# What to do
Below are the records; copy each line in them that holds the word "residues".

# Data listing
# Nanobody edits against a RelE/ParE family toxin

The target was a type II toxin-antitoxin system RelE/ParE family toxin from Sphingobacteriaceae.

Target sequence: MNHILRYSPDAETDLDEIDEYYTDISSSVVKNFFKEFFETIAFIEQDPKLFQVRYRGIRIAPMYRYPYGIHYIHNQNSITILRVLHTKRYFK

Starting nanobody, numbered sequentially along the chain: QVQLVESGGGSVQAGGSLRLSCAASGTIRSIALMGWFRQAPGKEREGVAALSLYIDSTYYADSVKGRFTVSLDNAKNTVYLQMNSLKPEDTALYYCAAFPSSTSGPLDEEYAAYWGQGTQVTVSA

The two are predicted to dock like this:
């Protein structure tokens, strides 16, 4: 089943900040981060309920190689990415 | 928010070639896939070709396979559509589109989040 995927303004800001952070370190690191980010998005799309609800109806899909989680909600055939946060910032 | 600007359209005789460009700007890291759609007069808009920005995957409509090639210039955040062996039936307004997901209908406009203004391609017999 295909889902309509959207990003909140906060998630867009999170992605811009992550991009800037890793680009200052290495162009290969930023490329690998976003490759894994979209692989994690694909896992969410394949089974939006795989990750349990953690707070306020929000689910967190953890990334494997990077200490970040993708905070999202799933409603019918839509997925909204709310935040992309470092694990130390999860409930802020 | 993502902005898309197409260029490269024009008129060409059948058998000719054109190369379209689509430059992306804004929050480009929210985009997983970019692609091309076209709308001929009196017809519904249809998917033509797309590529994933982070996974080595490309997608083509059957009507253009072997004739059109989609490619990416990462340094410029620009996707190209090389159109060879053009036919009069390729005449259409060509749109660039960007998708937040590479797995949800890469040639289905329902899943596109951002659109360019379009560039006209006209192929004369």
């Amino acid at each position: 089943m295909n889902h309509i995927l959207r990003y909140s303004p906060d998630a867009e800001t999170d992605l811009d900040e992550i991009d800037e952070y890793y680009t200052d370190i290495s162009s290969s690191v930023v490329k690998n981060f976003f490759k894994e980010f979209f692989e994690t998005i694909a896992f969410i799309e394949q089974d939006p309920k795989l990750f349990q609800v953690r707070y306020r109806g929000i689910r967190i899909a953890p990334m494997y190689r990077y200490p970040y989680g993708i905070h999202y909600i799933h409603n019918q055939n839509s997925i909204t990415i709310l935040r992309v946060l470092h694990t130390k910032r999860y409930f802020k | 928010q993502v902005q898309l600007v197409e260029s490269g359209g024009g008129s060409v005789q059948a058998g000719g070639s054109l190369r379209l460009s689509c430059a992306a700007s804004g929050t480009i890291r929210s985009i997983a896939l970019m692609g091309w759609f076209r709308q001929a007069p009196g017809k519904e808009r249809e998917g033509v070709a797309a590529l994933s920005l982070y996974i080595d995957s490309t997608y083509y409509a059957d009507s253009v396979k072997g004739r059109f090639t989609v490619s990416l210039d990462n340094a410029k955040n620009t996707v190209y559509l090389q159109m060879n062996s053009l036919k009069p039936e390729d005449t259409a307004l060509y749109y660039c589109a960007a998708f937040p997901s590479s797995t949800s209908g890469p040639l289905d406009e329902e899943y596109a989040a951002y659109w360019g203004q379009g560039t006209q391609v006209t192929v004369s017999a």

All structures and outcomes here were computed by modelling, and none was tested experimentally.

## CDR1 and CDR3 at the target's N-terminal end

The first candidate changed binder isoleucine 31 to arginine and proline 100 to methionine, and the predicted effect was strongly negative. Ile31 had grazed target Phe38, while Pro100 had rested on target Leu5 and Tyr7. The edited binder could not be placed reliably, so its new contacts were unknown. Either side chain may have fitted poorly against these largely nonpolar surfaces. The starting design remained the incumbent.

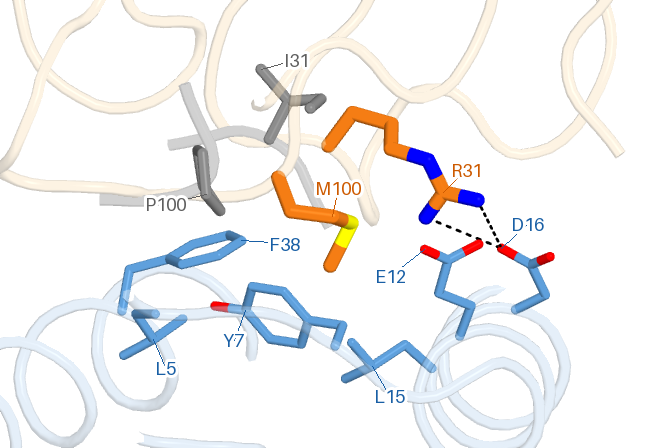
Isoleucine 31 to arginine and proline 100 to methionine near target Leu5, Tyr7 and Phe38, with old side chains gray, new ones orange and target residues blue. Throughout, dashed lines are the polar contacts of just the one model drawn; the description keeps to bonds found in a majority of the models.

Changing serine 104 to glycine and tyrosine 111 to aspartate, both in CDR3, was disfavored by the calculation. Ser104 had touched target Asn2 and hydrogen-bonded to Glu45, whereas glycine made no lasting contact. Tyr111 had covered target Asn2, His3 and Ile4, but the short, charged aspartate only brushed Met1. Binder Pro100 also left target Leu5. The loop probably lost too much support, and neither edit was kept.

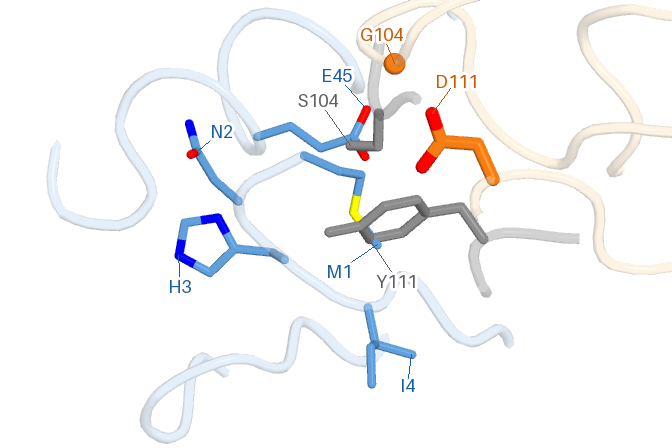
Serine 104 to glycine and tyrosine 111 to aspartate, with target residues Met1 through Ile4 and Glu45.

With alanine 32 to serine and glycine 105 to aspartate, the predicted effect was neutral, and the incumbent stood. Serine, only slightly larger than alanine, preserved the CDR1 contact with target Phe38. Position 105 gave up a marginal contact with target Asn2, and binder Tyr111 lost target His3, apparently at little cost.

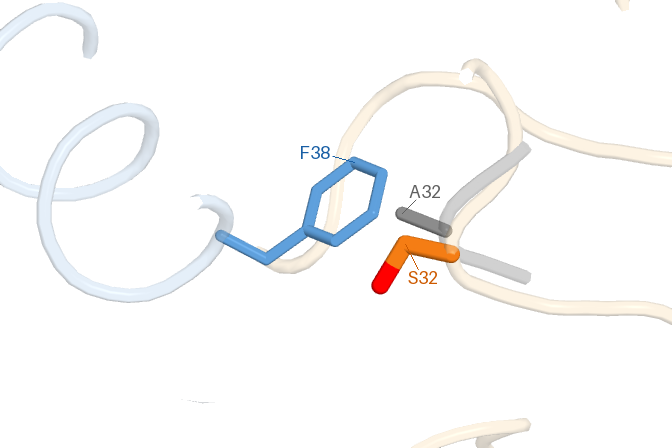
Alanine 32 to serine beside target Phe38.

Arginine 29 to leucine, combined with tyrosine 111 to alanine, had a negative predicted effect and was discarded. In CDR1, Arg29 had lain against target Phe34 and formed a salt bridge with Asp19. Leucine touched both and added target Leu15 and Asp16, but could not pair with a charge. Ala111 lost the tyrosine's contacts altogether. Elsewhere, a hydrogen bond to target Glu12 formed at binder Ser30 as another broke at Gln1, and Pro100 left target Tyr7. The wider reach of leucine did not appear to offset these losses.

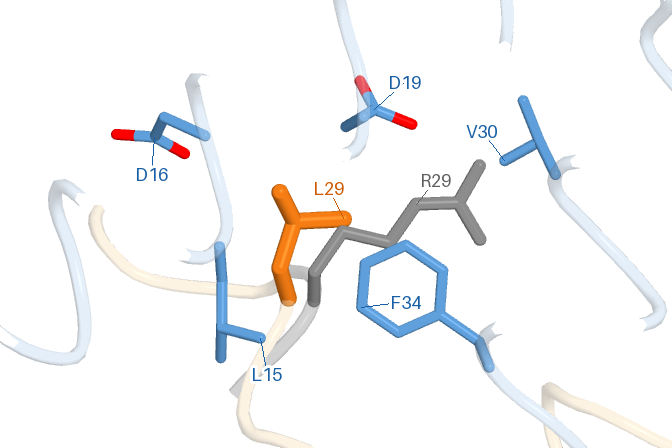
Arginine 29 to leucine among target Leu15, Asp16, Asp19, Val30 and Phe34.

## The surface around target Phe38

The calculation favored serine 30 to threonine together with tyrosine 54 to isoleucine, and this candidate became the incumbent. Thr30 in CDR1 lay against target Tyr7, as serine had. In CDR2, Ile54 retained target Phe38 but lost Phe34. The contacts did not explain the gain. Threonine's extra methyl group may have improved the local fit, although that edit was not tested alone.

# Expected answer
Isoleucine 31 to arginine and proline 100 to methionine near target Leu5, Tyr7 and Phe38, with old side chains gray, new ones orange and target residues blue. Throughout, dashed lines are the polar contacts of just the one model drawn; the description keeps to bonds found in a majority of the models.
Serine 104 to glycine and tyrosine 111 to aspartate, with target residues Met1 through Ile4 and Glu45.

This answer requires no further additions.